New Reekie
Braving the drizzle and expected heavy rain, we went for the fourth time to the Botanics to view the Titan Arum, (Amorphophallus titanum, or New Reekie) this time to take the Flumlet for a once-in-a-lifetime experience. He was well primed as to what it looked like, and what to expect, he behaved well in the car and walking up to the glasshouse so perhaps the actual sighting came as an anticlimax. He did appear somewhat underwhelmed.
However, afterwards when we returned to the ticket hall, where tables were set out for colouring-in and drawing, he was in his element and set to with enthusiasm. Even the promise of seeing the goldfish as we left could not prise him away until he had completed his third, freehand, drawing - that it was of his favourite monster with spikes was irrelevant.
He obligingly joined me in posing in the Titan Arum 'face-in-hole' board, see extra for his unique interpretation.

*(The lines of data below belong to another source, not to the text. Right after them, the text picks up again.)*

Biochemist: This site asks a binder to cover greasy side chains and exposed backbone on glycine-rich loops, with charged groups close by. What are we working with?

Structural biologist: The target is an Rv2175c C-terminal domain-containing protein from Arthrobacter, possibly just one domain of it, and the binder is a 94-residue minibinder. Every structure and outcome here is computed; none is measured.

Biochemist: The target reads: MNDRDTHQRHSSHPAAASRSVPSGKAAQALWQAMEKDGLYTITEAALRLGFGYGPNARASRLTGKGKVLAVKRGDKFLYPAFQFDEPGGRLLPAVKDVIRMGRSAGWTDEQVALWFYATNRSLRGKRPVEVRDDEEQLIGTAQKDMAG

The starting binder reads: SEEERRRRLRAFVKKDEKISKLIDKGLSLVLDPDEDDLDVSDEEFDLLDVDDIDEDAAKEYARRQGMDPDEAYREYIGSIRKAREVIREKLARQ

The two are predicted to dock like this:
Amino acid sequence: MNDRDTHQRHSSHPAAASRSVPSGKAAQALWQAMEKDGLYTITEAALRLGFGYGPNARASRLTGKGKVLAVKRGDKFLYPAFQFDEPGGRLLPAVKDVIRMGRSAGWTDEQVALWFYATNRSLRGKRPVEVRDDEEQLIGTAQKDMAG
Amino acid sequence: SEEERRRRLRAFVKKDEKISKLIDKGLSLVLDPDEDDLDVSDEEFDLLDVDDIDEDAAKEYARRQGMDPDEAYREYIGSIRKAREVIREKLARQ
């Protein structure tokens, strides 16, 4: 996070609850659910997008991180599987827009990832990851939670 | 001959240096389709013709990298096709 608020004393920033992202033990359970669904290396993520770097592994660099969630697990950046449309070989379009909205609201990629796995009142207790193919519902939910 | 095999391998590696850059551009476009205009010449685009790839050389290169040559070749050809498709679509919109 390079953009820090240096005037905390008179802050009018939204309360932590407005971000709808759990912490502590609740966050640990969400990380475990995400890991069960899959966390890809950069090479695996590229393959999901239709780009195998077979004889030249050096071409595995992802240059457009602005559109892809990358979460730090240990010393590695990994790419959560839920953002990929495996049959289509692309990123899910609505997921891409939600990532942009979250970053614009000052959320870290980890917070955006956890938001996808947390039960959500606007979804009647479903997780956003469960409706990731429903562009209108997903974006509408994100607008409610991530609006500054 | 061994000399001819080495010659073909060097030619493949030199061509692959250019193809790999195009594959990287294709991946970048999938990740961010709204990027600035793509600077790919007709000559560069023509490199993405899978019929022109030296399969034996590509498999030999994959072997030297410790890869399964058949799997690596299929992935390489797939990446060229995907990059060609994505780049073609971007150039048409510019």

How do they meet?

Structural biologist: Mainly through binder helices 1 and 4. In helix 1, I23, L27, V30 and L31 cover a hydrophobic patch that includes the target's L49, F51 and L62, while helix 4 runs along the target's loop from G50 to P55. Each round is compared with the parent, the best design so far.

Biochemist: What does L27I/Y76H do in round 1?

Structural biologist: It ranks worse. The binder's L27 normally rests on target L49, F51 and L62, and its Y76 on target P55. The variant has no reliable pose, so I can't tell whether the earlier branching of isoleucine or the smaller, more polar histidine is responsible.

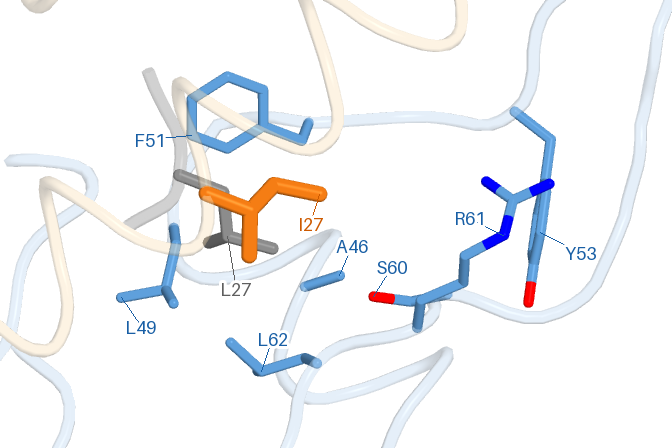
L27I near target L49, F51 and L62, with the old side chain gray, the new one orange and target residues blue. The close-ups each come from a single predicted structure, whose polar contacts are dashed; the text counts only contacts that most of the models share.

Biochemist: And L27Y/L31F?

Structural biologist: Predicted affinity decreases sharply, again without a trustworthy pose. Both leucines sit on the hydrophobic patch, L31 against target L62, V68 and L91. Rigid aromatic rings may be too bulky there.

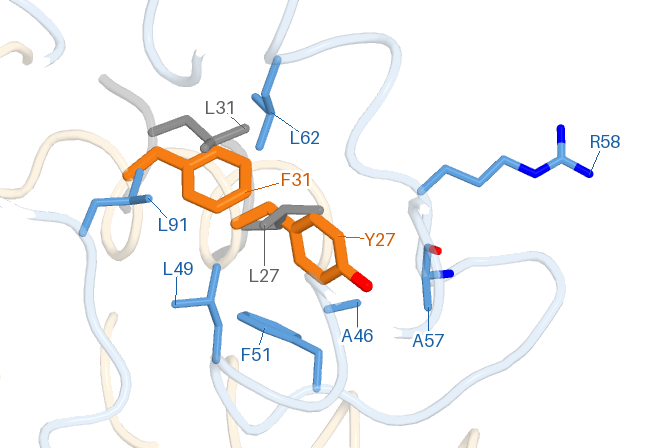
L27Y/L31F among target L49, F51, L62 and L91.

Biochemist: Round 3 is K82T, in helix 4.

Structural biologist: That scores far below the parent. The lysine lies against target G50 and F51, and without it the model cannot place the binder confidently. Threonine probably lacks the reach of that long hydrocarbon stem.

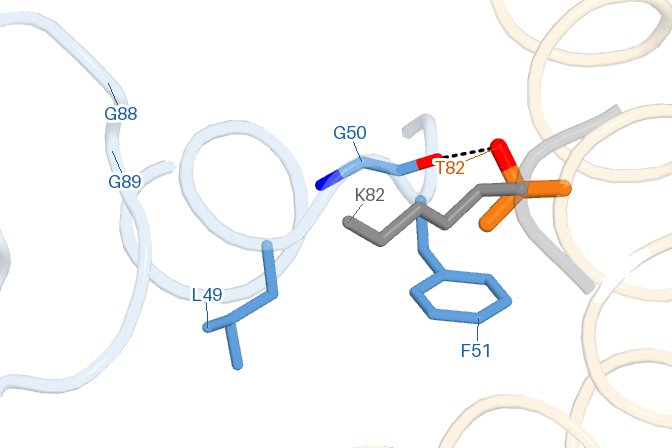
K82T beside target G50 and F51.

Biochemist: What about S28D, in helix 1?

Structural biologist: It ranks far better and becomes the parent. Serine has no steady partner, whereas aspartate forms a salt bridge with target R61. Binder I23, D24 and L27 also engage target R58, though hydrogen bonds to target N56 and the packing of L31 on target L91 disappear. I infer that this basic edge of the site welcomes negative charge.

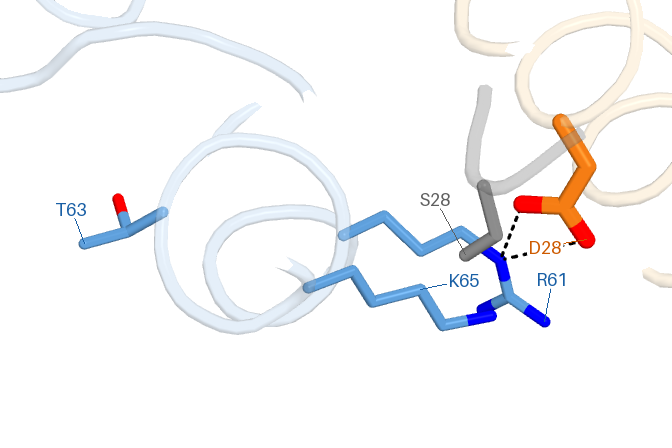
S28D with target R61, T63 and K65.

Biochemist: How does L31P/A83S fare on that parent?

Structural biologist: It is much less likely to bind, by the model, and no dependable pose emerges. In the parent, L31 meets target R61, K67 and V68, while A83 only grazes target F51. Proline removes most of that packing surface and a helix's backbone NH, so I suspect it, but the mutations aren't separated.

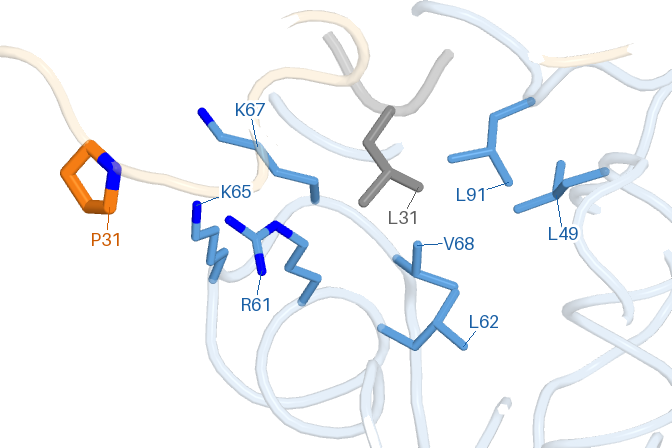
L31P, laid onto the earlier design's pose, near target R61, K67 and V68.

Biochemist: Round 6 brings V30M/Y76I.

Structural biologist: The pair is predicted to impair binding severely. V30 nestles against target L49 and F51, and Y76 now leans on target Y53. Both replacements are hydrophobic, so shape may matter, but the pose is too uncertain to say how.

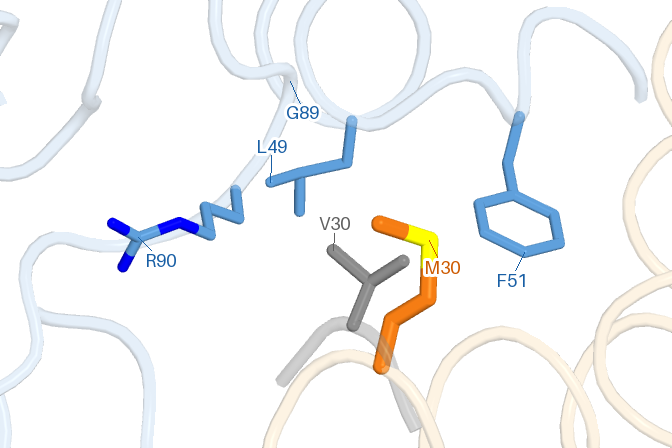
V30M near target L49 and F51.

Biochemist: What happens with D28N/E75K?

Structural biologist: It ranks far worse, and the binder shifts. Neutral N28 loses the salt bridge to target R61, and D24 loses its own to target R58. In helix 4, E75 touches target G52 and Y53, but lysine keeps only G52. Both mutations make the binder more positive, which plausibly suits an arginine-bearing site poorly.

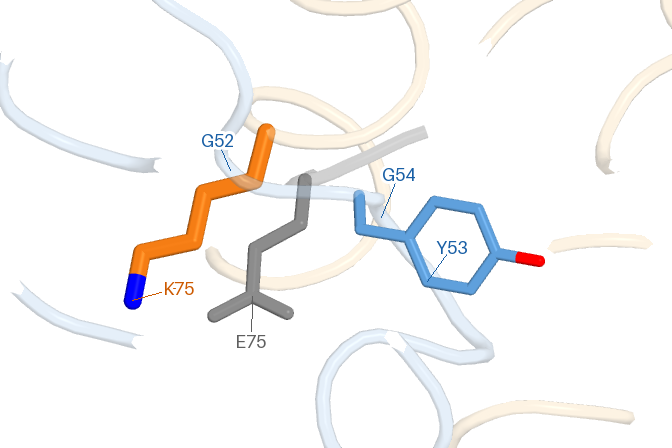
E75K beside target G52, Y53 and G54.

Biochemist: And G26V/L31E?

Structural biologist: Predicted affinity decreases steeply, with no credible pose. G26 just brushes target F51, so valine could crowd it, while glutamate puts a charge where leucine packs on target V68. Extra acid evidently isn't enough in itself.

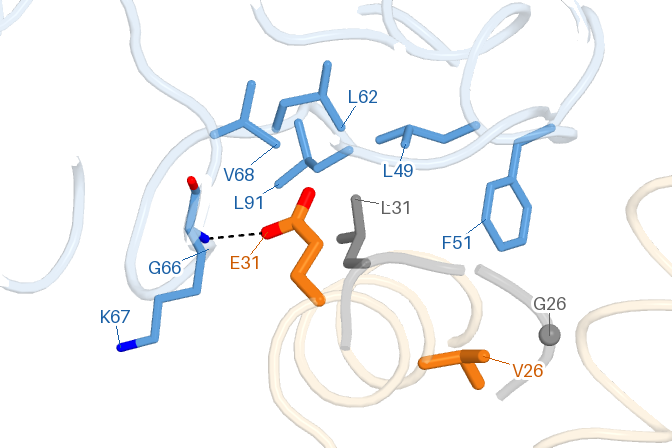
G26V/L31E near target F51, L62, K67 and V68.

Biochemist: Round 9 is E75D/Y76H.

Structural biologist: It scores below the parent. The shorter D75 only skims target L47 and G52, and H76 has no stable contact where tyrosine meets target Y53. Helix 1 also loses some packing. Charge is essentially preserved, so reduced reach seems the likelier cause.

The population of Amorphophallus titanum in its native Sumatra has declined over the past seventy years, but quite drastically within the past decade or two, due to destruction of rainforest and collecting from the wild, and is now classified as Endangered, hence the importance of increasing the numbers whenever possible. Due to different timing of maturation of the carpel and stamen, the species cannot self-pollinate. When in 2015 the Arum in Edinburgh flowered for the first time there was no source of pollen available; in 2017 pollen was obtained from a botanic garden in the USA but, possibly because it had been frozen, it did not fertilize the flower. This year pollen has been sourced more locally, in the Eden Project in Cornwall and it is hoped that this will succeed in fertilizing the flower and propagate the species. Should this be the case, this individual specimen is unlikely to flower again.